De todos modos, queda a la vista el fondo del problema esencial: cuando se trata de recuperar la equidad en la distribución de la riqueza, ¿quién le pone el cascabel al gato? En tanto no haya respuesta valedera y precisa, las estadísticas pueden ir o venir y las elecciones pasarán, como otras tantas precariedades de la realidad nacional. También de la internacional, porque al mediodía de ayer el barrio más pobre de Nueva Orleans volvía a inundarse por la rotura del dique que debía protegerlo. La pobreza fue la primera en inundarse, pero en las horas siguientes los demás diques comenzaron a ceder y eso que el huracán Rita todavía no había tocado tierra.

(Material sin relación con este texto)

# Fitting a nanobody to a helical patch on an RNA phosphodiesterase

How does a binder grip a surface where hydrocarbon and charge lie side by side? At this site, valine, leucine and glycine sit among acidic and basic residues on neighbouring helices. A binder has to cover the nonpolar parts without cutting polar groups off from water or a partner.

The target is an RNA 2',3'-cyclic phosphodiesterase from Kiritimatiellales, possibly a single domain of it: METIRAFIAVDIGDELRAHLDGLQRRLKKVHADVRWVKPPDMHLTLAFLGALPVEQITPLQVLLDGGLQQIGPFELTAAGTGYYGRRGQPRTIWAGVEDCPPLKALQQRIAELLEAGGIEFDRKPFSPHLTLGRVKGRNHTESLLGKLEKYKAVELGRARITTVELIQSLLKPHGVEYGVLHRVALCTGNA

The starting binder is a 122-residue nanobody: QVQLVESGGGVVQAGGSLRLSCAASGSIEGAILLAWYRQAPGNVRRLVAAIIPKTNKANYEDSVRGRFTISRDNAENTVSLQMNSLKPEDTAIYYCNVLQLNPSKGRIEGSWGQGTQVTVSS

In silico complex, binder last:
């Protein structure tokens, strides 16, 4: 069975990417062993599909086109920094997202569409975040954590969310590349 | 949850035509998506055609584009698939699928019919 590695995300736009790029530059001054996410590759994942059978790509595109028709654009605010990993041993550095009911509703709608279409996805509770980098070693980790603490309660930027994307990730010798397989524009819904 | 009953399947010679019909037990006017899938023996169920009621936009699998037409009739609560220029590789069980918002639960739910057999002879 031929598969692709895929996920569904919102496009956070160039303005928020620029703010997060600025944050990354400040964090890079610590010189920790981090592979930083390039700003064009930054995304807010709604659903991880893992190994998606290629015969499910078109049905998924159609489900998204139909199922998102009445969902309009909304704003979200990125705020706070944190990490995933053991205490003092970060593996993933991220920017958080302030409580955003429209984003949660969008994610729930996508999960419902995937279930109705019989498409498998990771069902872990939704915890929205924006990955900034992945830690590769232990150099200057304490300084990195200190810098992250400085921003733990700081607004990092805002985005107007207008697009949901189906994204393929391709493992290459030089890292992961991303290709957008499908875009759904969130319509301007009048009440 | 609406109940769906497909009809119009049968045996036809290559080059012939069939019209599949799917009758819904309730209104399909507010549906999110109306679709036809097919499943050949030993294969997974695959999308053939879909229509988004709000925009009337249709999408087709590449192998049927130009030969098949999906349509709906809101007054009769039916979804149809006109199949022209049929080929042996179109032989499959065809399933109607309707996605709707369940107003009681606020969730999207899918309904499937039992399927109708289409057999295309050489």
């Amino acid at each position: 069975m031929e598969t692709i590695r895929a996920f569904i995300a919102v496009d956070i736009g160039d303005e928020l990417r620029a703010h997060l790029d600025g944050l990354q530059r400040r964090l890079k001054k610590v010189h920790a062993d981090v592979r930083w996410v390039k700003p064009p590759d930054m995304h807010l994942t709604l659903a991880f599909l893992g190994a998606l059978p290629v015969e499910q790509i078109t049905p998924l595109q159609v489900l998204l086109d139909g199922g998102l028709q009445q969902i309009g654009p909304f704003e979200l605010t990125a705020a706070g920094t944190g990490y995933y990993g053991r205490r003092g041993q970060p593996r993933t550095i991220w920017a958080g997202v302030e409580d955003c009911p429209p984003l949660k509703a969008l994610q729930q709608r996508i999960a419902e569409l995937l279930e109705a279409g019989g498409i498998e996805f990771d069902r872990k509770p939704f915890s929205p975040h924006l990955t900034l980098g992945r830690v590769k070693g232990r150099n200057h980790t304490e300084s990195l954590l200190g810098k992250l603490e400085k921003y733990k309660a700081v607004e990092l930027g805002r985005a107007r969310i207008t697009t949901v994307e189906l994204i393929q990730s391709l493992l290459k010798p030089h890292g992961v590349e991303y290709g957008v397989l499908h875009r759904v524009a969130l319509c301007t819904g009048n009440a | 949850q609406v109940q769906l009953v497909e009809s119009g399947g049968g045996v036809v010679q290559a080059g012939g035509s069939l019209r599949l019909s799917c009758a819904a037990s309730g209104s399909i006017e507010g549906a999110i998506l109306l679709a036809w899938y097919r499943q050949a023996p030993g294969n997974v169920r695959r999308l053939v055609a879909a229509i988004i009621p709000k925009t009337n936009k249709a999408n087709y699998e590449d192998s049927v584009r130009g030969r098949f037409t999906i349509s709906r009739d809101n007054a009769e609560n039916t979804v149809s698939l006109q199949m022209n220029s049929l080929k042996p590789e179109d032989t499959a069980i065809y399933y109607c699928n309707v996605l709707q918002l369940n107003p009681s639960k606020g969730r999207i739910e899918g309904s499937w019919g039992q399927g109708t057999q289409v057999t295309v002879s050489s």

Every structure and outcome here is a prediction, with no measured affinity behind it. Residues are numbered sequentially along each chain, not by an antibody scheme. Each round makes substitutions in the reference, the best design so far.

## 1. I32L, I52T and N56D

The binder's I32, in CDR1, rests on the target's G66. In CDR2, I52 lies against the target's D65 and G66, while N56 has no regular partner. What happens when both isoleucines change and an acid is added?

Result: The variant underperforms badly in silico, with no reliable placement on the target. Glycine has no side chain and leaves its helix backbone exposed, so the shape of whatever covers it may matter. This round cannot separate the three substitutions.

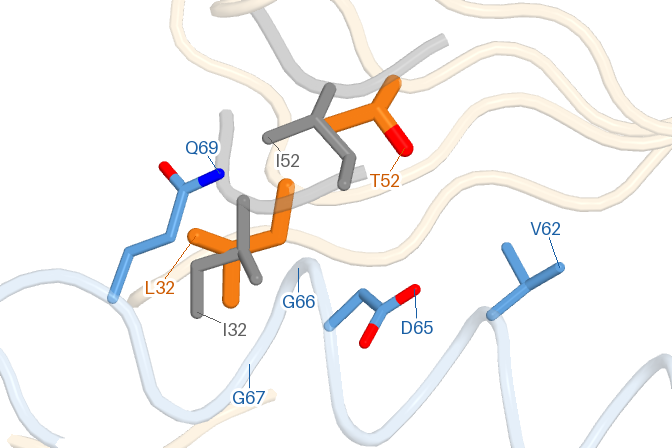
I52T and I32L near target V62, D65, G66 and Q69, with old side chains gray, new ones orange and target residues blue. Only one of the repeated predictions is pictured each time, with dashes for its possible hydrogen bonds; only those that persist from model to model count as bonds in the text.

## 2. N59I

Los conservadores de la estirpe de Bush consideran “naturalmente” precaria la vida de una parte de la especie humana, sea por las guerras o por las iracundias del medio ambiente, maltratado primero por los que pueden, por ahora, escapar primero de las consecuencias de su irresponsabilidad con el hábitat de todos. Por más que hablen de la equidad, les importa poco la suerte de los “perdedores” y, si no fuera escandaloso, seguro que catalogarían como “inviables” a los excluidos. Y lo dirían en tono doctoral, con el ceño fruncido de tanto estudiar y pensar, para consumo de audiencias masivas. ¿Y si un día los precarios reales tomaran la palabra? Pondrían fin, con seguridad, a tantas precariedades que hoy preocupan a muchos, aun a los que pisan tierra firme y seca.